New backward whirl phenomena in intact and cracked rotor systems

Abstract

Based on several published studies and relevant Campbell diagrams, it is well known that the passage through the critical backward whirl (BW) rotational speeds in rotor systems should theoretically precede the passage through the critical forward whirl (FW) rotational speeds. Theoretically, this means that the location of the zone/zones of the BW orbits should be captured before acquiring and exceeding the critical FW rotational speed under the effect of an unbalanced force excitation. However, for rotor systems that exhibit recurrent startup and coast down operations, the associated equations of motion take the form of linear time-varying (LTV) equations for which the traditional Campbell diagram is no longer valid for predicting the related critical FW and BW rotational speeds.
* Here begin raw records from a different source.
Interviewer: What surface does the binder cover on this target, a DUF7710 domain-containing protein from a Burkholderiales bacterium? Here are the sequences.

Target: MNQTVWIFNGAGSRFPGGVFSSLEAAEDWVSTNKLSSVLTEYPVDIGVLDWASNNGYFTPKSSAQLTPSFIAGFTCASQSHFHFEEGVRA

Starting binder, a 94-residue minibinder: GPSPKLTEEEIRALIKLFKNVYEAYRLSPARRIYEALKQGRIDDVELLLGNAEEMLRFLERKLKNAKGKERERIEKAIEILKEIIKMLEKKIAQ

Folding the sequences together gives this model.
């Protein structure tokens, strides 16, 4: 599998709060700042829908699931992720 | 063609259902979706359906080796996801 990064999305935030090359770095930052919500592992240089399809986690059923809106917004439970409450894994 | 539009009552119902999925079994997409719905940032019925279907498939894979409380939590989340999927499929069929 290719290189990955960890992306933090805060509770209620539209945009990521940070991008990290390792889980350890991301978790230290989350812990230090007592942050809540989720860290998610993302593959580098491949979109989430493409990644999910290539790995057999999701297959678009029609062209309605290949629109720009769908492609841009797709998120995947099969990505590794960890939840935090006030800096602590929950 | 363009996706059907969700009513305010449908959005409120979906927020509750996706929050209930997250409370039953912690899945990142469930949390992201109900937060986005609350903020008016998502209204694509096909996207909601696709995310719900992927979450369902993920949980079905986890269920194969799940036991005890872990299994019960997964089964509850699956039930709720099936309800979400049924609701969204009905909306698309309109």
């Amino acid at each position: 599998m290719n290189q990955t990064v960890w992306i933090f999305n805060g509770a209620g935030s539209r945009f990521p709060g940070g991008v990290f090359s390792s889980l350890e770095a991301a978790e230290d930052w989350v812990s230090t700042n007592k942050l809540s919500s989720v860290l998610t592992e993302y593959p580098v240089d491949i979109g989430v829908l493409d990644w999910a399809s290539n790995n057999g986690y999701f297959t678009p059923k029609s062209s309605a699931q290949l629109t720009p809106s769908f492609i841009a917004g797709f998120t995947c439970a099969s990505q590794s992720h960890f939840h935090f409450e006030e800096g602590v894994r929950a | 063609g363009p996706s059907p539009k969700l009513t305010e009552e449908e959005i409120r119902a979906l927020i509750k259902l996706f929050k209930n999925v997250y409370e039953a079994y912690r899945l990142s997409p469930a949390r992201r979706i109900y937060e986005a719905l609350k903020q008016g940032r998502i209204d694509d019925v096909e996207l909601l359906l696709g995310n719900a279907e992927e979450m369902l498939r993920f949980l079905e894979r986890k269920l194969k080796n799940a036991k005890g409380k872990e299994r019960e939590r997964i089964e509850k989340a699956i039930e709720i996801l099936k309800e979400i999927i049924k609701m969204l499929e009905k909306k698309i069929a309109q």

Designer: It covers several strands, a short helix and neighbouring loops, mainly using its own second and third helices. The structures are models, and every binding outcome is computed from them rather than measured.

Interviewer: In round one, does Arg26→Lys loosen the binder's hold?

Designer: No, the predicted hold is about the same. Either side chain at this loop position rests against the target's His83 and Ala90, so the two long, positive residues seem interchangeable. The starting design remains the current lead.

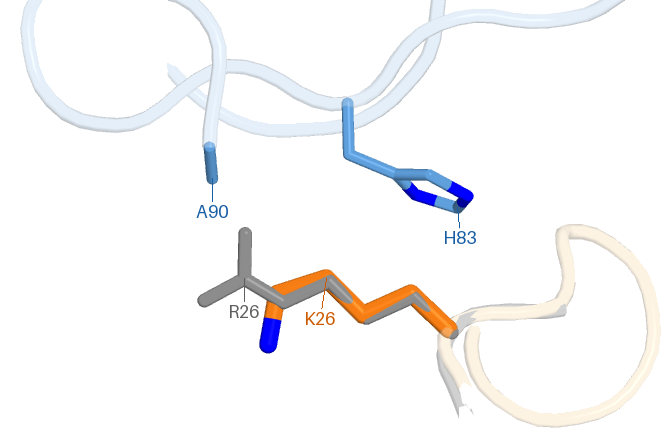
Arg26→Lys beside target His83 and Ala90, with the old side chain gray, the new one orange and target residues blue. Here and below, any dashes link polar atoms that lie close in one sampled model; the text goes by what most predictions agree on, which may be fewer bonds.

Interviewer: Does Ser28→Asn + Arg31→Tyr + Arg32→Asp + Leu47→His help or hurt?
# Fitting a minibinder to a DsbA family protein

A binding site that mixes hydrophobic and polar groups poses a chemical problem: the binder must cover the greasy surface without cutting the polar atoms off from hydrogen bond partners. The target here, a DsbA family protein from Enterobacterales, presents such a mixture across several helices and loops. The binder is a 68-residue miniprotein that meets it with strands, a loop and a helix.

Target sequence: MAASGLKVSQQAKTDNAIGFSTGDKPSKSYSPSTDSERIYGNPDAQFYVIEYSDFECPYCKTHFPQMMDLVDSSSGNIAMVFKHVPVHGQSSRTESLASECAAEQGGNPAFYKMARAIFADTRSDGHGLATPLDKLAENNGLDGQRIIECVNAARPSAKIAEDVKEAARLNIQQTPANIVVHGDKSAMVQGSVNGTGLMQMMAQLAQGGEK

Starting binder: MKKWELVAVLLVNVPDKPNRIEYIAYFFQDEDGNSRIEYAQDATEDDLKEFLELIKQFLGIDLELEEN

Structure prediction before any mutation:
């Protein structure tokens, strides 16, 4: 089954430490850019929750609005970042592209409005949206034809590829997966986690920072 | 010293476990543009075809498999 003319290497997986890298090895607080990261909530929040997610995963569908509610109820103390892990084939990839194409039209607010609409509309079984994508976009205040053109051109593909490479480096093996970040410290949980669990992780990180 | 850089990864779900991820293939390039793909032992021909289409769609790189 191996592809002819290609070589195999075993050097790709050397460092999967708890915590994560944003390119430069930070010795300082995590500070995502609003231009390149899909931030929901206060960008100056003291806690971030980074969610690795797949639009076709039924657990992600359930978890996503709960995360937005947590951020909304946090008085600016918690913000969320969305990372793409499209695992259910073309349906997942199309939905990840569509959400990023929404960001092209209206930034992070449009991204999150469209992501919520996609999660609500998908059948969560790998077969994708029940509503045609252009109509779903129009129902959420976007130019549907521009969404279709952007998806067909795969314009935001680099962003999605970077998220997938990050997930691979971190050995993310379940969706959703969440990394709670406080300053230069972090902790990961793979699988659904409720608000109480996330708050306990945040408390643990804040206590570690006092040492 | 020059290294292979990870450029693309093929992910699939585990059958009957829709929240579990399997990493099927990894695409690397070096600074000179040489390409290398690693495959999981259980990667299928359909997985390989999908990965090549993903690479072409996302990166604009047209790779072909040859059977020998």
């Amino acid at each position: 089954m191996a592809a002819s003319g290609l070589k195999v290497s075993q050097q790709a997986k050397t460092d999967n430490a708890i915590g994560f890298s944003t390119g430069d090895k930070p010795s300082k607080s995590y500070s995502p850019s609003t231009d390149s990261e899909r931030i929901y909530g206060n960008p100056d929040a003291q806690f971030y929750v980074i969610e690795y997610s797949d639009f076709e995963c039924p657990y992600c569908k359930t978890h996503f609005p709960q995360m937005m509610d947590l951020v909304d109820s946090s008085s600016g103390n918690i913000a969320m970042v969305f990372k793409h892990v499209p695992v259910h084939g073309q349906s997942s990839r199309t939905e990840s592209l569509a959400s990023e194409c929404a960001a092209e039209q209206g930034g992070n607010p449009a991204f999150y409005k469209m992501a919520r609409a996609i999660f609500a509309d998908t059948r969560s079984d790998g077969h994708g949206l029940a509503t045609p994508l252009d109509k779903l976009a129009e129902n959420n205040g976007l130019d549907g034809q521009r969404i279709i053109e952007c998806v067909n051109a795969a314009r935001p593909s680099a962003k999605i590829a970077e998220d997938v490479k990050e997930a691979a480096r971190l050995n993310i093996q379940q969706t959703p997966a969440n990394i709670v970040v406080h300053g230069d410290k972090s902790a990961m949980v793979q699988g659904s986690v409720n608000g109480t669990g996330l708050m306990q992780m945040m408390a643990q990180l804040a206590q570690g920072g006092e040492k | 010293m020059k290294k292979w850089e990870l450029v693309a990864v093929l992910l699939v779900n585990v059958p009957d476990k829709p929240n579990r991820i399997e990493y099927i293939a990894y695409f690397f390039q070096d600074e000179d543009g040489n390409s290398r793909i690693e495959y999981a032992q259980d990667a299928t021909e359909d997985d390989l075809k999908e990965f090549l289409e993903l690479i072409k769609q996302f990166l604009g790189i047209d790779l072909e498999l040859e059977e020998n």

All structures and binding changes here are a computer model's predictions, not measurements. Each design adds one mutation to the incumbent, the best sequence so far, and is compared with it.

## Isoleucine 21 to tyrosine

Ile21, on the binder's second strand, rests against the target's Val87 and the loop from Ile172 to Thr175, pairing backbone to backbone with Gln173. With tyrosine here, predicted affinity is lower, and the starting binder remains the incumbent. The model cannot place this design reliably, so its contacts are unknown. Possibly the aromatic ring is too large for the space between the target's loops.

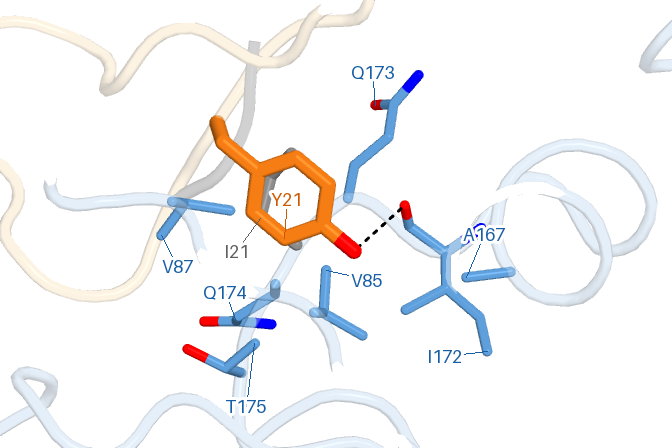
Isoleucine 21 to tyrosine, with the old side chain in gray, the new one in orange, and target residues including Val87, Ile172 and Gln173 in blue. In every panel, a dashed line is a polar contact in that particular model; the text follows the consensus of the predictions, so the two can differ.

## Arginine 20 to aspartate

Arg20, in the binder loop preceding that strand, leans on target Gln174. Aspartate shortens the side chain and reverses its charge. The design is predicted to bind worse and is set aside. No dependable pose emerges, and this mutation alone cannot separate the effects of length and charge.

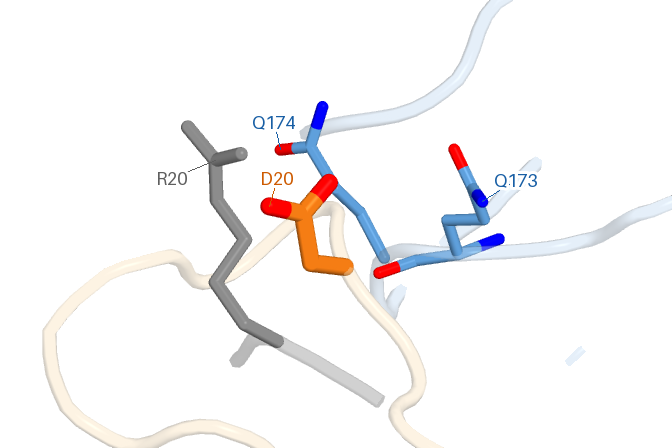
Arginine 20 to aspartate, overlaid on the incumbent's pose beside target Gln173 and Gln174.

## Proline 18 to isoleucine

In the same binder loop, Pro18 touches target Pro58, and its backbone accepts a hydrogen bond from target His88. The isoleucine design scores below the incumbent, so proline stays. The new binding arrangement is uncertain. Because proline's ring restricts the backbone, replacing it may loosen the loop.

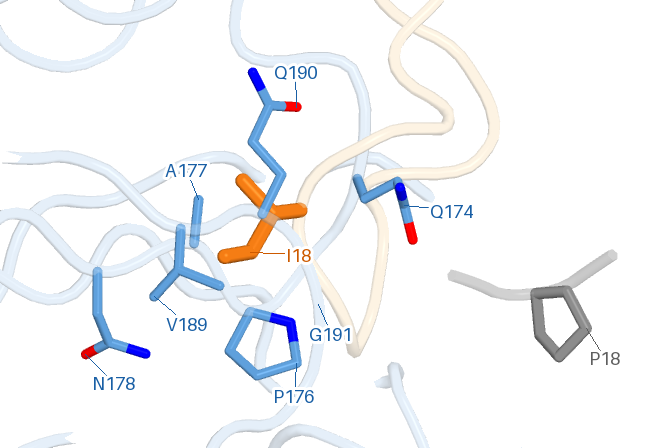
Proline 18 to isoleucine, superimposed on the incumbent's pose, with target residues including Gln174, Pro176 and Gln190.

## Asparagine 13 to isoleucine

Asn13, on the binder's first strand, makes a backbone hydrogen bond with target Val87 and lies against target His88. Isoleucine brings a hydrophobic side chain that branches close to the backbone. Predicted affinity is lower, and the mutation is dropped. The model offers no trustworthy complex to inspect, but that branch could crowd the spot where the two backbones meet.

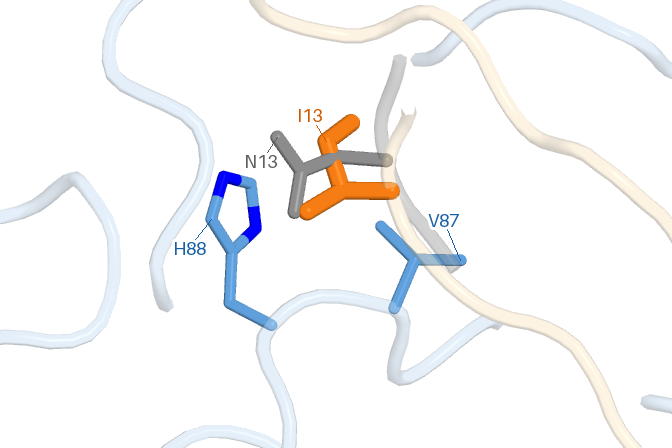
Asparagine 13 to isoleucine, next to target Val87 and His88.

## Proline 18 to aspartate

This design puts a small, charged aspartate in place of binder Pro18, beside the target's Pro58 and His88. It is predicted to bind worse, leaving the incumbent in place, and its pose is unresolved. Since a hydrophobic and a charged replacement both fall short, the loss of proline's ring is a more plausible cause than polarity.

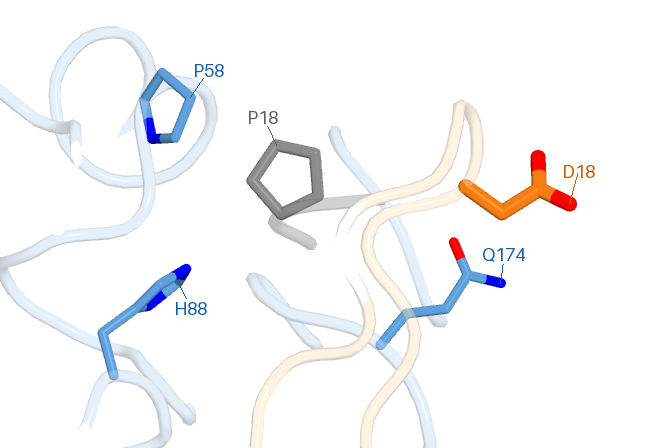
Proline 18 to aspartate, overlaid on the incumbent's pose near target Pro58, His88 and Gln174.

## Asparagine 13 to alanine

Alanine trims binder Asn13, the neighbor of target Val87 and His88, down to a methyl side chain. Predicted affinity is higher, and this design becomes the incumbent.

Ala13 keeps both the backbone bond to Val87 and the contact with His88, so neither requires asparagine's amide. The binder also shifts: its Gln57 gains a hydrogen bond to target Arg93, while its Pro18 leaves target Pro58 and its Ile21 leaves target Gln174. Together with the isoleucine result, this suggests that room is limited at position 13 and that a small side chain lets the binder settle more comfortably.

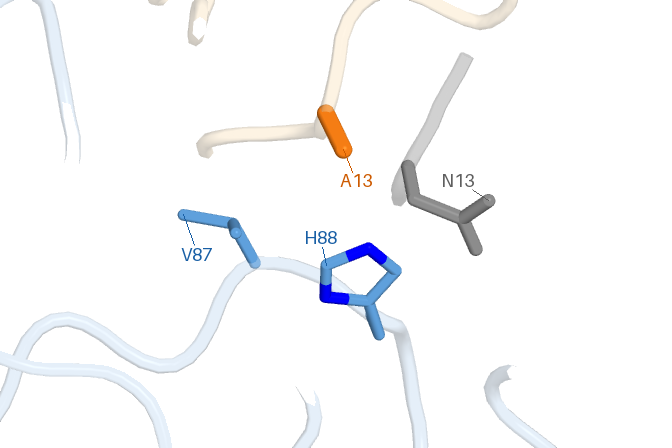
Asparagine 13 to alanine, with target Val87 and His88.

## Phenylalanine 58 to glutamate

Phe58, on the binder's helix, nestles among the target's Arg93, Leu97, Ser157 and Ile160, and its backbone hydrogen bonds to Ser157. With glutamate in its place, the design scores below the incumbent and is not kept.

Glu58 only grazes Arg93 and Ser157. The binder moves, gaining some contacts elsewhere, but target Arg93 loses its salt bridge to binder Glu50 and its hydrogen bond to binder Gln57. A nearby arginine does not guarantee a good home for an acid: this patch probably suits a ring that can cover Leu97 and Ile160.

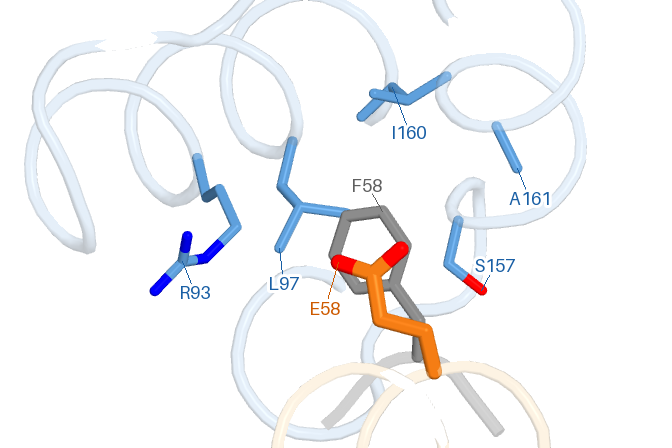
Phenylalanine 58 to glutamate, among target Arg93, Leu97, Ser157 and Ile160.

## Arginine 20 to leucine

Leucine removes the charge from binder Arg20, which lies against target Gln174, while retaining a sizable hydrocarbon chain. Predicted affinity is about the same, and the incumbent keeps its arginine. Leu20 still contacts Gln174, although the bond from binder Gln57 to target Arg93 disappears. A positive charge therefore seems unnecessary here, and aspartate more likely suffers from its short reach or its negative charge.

Accordingly, herein, it is numerically and experimentally verified that new zones of BW rotational speeds appear immediately after the critical FW rotational speed is acquired and exceeded during startup and coast down operations in the cases of intact and cracked rotor systems. These numerical and experimental investigations have been carefully conducted to provide robust evidence about the appearance of these new BW zones. These discovered BW zones are found to be affected by the crack damage in the shaft and were accompanied with a stiffness asymmetry in the bearings. Unlike the case where the critical FW rotational speed is acquired and exceeded, the vibration during the case at which speeds acquire and exceed these new BW zones of rotational speeds was found to be associated with an abrupt reduction in whirl amplitudes to minimum values for both start-up and coast down operations.